(Data entries)

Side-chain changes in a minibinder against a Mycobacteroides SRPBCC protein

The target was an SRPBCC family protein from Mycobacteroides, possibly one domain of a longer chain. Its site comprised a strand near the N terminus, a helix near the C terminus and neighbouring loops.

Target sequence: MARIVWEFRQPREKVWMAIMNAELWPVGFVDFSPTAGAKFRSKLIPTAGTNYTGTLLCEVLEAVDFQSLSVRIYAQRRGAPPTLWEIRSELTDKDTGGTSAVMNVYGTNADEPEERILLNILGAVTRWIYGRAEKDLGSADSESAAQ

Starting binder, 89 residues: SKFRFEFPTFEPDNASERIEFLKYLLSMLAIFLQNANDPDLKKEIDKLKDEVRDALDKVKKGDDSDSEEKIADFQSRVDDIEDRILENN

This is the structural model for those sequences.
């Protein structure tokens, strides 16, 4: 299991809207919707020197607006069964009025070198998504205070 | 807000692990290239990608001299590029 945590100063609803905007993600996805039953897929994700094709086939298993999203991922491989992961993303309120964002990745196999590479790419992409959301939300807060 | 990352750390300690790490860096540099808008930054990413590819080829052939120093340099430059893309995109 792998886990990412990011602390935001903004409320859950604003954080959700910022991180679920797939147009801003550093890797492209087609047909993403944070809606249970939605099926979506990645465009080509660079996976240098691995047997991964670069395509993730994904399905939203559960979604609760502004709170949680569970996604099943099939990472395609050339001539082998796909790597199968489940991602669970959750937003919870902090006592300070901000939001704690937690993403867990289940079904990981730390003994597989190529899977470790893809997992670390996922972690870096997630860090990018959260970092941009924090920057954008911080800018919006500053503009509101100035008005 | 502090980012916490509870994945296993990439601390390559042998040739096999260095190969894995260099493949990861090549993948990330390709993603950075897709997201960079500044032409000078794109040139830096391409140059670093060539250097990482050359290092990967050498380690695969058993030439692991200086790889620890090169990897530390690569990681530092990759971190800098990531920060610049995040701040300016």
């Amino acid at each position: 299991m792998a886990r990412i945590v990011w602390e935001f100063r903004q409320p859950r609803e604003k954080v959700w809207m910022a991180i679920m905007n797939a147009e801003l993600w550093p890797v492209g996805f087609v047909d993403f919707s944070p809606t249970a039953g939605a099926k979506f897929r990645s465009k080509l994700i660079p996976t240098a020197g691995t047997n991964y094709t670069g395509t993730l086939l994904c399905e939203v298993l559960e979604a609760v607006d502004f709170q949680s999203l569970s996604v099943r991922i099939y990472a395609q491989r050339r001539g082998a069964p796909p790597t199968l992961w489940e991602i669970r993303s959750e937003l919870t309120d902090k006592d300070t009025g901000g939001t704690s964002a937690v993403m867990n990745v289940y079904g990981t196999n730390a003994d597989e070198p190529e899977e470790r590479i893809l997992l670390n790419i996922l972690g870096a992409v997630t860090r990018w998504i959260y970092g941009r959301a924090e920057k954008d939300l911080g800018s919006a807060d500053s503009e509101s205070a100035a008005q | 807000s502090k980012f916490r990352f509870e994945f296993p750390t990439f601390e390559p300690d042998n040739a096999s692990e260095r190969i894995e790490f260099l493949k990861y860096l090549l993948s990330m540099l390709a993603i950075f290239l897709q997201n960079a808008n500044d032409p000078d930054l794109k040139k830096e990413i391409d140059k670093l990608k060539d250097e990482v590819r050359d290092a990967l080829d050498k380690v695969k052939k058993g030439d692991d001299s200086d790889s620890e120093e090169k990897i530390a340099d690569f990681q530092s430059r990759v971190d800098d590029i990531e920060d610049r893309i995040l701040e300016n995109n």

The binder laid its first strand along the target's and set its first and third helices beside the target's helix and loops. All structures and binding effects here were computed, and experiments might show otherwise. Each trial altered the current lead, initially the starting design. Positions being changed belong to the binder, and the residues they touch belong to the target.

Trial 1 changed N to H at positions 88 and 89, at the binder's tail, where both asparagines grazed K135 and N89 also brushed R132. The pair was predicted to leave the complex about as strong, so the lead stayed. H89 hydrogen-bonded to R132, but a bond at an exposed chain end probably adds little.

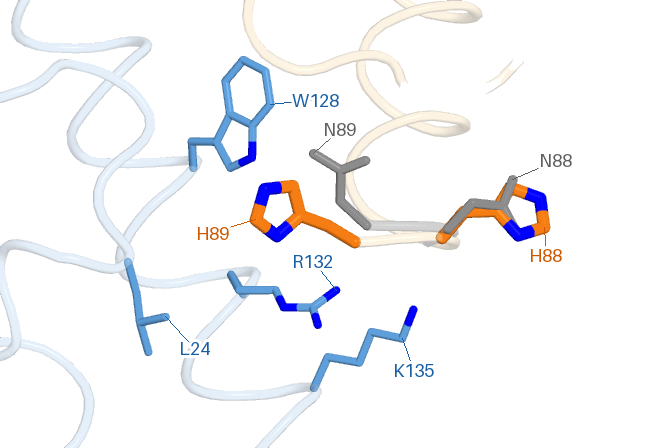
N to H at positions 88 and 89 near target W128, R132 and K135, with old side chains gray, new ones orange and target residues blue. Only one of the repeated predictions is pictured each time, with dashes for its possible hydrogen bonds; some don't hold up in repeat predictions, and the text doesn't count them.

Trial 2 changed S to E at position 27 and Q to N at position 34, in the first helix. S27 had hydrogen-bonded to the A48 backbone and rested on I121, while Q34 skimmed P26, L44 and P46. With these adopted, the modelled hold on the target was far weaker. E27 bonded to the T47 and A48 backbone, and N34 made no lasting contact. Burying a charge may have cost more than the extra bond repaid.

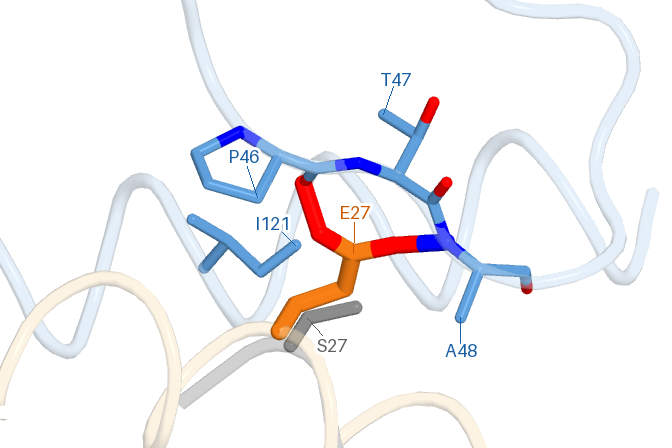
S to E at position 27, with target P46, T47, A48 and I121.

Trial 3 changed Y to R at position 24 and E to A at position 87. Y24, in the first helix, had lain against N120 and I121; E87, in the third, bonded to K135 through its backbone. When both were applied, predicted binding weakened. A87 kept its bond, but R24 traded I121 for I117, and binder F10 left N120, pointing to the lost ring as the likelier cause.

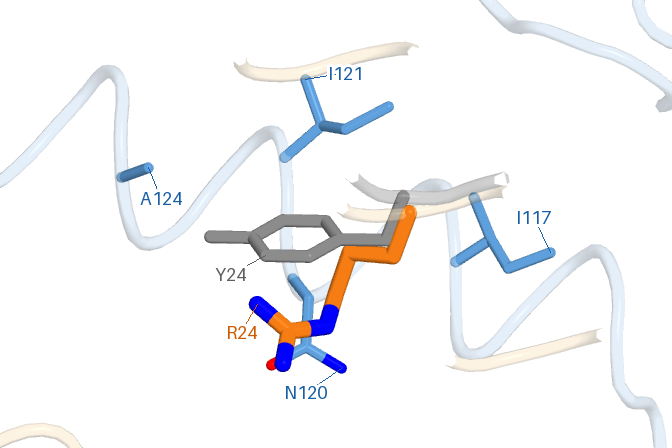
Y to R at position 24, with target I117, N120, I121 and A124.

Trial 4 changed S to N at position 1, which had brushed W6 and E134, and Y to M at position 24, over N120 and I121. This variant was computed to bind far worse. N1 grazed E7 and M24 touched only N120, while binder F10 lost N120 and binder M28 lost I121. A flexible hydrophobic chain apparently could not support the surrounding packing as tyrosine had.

- [WHAT THE TASK REQUIRES]: Taking the entries above, copy word for word the lines from the one with "Trial 2 changed" up to and including the one with "Trial 3 changed", without any picture.

- [EXERCISE SOLUTION]:
Trial 2 changed S to E at position 27 and Q to N at position 34, in the first helix. S27 had hydrogen-bonded to the A48 backbone and rested on I121, while Q34 skimmed P26, L44 and P46. With these adopted, the modelled hold on the target was far weaker. E27 bonded to the T47 and A48 backbone, and N34 made no lasting contact. Burying a charge may have cost more than the extra bond repaid.

S to E at position 27, with target P46, T47, A48 and I121.

Trial 3 changed Y to R at position 24 and E to A at position 87. Y24, in the first helix, had lain against N120 and I121; E87, in the third, bonded to K135 through its backbone. When both were applied, predicted binding weakened. A87 kept its bond, but R24 traded I121 for I117, and binder F10 left N120, pointing to the lost ring as the likelier cause.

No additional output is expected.